I’m tired. I’ve only had two hours of sleep. I danced until 4am. I watched the sun rise. I trekked around in wet grass in my pajamas. I found my bed when people were getting up.
And yet here I am, in a car full of people that I don’t know very well, but I’ve become quite fond of. I’m the driver and we’re speeding down the I-91. It’s hot, and we’re all tired, and in all fairness, we’re hungover. We’re following a car of people that are guiding us toward a promise of a swimming pool and relaxation. It’s a long drive. Thanks to an upgraded car rental, we’re driving the Hot Passat and we’re listening to CBC Radio 2, which is suggested after listening to terrible R&B from the 90’s. The car is packed with luggage and remnants from the previous day’s wedding, along with my four companions.
Vampire Weekend’s Unbelievers comes on the radio and one of my car mates asks if I will turn it up. I oblige; I also like the song. He hasn’t said much the whole weekend, but he’s singing loud enough that I can hear him from the front. I quietly join. It’s not long before all five of us are singing in some way or another. I can’t help but think in a couple of hours this will all be over.
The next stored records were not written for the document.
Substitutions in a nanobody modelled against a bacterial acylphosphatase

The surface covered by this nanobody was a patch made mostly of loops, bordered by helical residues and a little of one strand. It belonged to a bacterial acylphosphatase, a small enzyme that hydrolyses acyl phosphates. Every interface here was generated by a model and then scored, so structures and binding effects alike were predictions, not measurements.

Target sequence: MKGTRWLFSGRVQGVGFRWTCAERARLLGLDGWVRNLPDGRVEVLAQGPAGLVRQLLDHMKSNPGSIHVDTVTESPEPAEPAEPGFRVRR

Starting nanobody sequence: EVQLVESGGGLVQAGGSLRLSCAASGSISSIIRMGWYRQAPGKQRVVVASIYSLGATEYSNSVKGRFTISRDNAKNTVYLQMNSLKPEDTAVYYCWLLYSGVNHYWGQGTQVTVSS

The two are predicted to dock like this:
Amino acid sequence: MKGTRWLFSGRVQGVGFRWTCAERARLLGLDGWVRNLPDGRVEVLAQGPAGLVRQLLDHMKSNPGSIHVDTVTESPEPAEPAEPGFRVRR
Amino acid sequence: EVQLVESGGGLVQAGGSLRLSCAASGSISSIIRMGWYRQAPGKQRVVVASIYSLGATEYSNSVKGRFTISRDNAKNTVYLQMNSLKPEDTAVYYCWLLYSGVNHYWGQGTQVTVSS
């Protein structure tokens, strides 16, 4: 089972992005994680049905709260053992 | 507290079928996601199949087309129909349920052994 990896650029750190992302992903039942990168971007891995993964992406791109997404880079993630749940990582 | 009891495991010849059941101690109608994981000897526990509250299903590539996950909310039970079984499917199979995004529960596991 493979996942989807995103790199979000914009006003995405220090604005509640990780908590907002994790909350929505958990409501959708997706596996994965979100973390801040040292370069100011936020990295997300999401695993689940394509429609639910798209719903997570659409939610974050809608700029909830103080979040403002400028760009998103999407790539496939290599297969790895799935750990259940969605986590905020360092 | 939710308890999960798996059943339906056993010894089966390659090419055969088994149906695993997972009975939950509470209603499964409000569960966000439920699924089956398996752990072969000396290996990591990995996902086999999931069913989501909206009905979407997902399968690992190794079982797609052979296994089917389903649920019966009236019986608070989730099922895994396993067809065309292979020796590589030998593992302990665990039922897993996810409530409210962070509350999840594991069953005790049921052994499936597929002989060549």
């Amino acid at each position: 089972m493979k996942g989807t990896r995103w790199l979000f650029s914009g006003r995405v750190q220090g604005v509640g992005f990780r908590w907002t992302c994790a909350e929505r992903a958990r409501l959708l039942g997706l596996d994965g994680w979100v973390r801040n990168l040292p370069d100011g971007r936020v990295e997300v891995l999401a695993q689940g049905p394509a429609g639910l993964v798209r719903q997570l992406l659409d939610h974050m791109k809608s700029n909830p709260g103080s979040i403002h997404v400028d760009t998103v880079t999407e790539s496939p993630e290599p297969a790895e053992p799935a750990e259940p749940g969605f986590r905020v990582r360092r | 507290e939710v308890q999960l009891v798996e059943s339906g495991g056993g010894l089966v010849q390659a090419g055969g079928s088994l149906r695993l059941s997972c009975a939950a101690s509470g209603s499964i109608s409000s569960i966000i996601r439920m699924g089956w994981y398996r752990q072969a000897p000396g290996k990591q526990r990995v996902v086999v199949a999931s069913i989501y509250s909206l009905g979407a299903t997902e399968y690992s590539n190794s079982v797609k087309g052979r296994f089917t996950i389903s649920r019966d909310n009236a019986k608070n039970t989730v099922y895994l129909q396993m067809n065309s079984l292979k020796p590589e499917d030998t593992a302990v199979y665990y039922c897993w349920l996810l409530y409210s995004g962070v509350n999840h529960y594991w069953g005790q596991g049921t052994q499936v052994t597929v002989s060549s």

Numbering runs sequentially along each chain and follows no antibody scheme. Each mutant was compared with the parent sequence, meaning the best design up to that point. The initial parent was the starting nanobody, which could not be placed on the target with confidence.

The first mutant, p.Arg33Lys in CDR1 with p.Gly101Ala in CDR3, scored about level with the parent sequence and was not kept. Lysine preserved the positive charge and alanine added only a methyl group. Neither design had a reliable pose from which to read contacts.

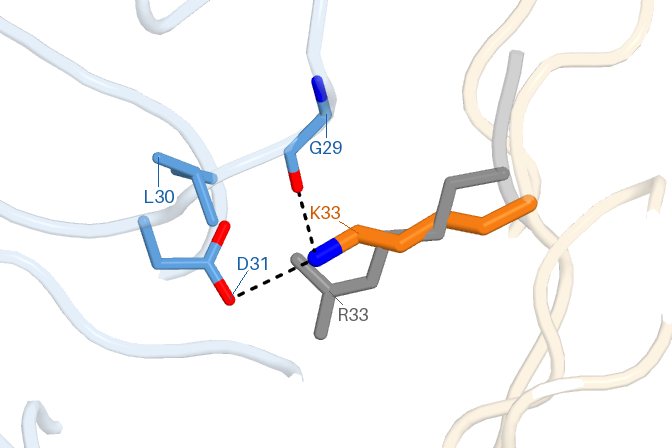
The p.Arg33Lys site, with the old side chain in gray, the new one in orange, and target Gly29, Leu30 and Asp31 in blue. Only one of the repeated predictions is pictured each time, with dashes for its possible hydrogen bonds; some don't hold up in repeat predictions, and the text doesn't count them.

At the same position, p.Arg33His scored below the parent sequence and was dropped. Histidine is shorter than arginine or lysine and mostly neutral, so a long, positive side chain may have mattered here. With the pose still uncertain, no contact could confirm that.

One of us will have to go back to London; one of us is moving to Turkey; one of is returning to Haida Gwaii; only myself and another are going home to Vancouver. I will likely never have these people together in my car again, so I smile and enjoy the moment.
It is a song that will play over and over in my head for weeks to come. Of all the songs, this is the song that defines my summer. It’s unexpected in a time of Daft Punk’s Get Lucky and Robin Thicke’s Blurred Lines. There is nothing about the moment that I would change, it’s perfect for everything that it is.